Voided to 0 per v3.1.0 (5a = 0). Mesa MIPs 6-9 are entirely non-cryptographic. The 2025 recap and 2026 Mesa documentation contain no PQ section.

Mina is not engaged in announcement-to-shipped. No PQ announcements have been made; no PQ has been shipped. Score below 15 reflects residual narrative risk: the 'succinct blockchain' framing is occasionally externally conflated with quantum resistance (ZK ≠ PQ; Pasta-IPA proofs are succinct AND classically secure AND post-quantum-broken). The foundation itself is silent rather than overclaiming.

No PQ-signature footprint has been measured because none is deployed. Score is 0 by absence of artifact.

Top-3: Auro Wallet (Least Authority audit 2021; OtterSec audit 2024 for Fungible Token Standard support), Pallad (OtterSec audit; mainnet beta as of Pallad 0.6), Clorio Wallet. None has published a PQC roadmap. Audits cover application-layer correctness, not PQ-readiness.

Top-3: lambdaclass mina_bridge via Aligned Layer (research/devnet status, not production), =nil; Foundation Proof Market, wrapped-MINA representations on Ethereum / BSC via centralized custodians. No major general-purpose bridge (LayerZero, Wormhole, Axelar, CCIP) operates Mina endpoints. No PQC roadmap published by any bridge integrator.

Top-3: Coinbase (exchange + Coinbase Cloud non-custodial infra), Fireblocks (limited MINA support), BitGo (1,550+ assets coverage). Institutional MINA custody coverage exists but specific PQC roadmaps for MINA-handling wallets/keys are not published by any of the top three.

Top-3: o1Labs nodes (canonical infra), Block-producer GraphQL endpoints (community-operated), Aligned Layer (proof-aggregation infra for Mina→Ethereum). No HSM / TEE / RPC PQC posture published for Mina validator/prover infrastructure.

Mina uses Ouroboros Samasika PoS with permissionless block production (no minimum stake, no slashing, unbounded participant count). Active block-producer count is variable; practical stake-weight concentration is not separately published as a Nakamoto-coefficient metric. Single OCaml/Rust client implementation across the network, single-client risk is the dominant governance-side concern.

Two coordinated mainnet upgrades in the last 3 years (Berkeley 2024-06-04; Mesa scheduled 2026 with unanimous on-chain MIP approval December 2025). Both executed under non-adversarial conditions. No demonstrated upgrade under crypto-deadline pressure.

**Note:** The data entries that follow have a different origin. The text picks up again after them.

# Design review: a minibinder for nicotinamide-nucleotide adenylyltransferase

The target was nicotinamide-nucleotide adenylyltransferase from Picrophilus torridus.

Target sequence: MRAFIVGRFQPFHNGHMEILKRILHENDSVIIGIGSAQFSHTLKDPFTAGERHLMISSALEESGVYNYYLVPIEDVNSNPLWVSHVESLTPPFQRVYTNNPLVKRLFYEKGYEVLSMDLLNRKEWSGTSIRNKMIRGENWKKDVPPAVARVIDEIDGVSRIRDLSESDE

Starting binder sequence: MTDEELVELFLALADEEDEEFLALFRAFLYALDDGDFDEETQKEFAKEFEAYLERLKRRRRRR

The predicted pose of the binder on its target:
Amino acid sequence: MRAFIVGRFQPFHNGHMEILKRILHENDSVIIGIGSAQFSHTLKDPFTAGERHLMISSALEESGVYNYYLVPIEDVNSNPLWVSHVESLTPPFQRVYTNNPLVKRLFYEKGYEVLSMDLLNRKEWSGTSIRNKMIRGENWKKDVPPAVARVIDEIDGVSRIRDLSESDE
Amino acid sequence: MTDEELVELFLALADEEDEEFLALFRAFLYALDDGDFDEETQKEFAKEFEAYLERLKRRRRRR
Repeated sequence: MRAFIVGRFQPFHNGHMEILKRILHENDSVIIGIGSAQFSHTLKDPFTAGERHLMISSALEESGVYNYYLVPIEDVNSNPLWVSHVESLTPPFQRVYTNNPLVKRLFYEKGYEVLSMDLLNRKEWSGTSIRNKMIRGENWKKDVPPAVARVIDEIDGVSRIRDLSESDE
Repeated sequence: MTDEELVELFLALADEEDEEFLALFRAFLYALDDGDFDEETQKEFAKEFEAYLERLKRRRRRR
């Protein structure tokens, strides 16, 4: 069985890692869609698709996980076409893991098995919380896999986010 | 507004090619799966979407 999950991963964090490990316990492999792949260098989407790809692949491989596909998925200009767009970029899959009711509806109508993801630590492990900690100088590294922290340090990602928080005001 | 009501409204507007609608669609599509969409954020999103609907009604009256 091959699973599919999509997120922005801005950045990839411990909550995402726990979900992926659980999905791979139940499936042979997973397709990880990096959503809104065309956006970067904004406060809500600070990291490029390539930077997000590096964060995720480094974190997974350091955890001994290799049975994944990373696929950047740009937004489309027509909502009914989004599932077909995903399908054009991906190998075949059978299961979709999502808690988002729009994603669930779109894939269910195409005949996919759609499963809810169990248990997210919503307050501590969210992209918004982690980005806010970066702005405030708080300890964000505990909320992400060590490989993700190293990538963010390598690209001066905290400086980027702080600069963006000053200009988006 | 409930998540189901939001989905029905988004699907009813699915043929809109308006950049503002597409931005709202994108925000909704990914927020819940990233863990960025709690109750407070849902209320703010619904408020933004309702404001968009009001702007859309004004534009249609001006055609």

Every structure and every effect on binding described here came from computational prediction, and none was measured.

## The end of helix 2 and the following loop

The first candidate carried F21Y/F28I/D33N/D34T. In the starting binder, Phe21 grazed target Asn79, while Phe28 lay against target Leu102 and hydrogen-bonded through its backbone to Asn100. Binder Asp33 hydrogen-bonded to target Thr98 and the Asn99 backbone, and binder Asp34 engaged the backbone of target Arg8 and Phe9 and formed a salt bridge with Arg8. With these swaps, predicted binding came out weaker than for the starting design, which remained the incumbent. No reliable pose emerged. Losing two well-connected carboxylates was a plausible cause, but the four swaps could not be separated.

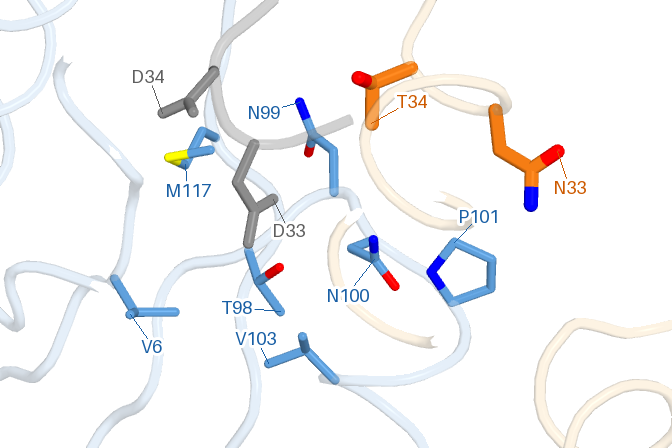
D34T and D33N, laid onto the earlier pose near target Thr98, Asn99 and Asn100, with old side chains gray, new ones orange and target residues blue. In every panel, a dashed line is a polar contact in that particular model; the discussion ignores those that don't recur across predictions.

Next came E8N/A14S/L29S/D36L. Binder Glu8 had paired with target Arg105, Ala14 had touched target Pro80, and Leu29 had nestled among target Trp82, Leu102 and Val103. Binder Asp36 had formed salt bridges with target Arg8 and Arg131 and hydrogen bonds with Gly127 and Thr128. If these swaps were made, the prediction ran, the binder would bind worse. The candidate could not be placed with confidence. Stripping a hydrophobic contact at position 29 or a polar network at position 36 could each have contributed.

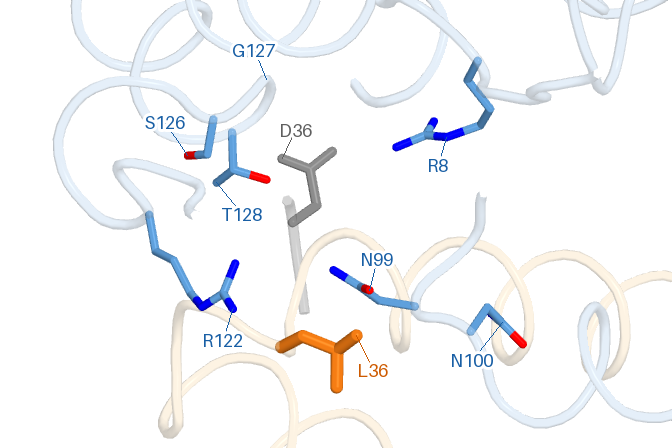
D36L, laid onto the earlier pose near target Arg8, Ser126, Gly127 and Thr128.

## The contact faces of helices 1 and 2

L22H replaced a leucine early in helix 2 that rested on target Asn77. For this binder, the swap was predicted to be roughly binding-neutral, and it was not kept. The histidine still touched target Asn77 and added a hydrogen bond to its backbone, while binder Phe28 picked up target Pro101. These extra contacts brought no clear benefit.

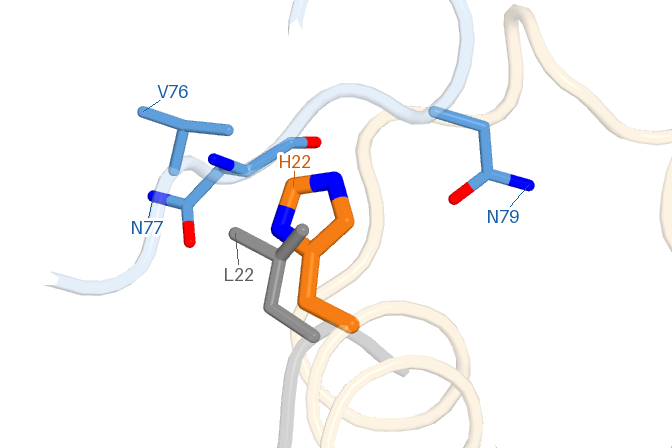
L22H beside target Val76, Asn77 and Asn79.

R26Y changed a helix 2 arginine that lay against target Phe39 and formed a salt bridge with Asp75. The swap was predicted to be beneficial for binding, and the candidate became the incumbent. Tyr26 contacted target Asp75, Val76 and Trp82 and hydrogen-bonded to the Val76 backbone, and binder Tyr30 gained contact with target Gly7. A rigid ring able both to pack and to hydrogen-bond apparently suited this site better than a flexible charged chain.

o1Labs is the technical team behind Mina (Mina Foundation transferred protocol responsibility to o1Labs in 2025; Mina Foundation scaled down). o1Labs publishes a research-grade cryptography output. No PQ working group is announced, no PQ lead is named in foundation communications, no PQ mandate is published.

Mina has handled standard protocol-level issues (Berkeley delays, hard-fork rescheduling) but has no precedent for coordinated cryptographic change under active attacker pressure or under hard regulatory deadline. PQ-specific coordination precedent: zero.

No canary, honeypot, rate-limiter, or cryptographic tripwire embedded in Mina consensus or application layer.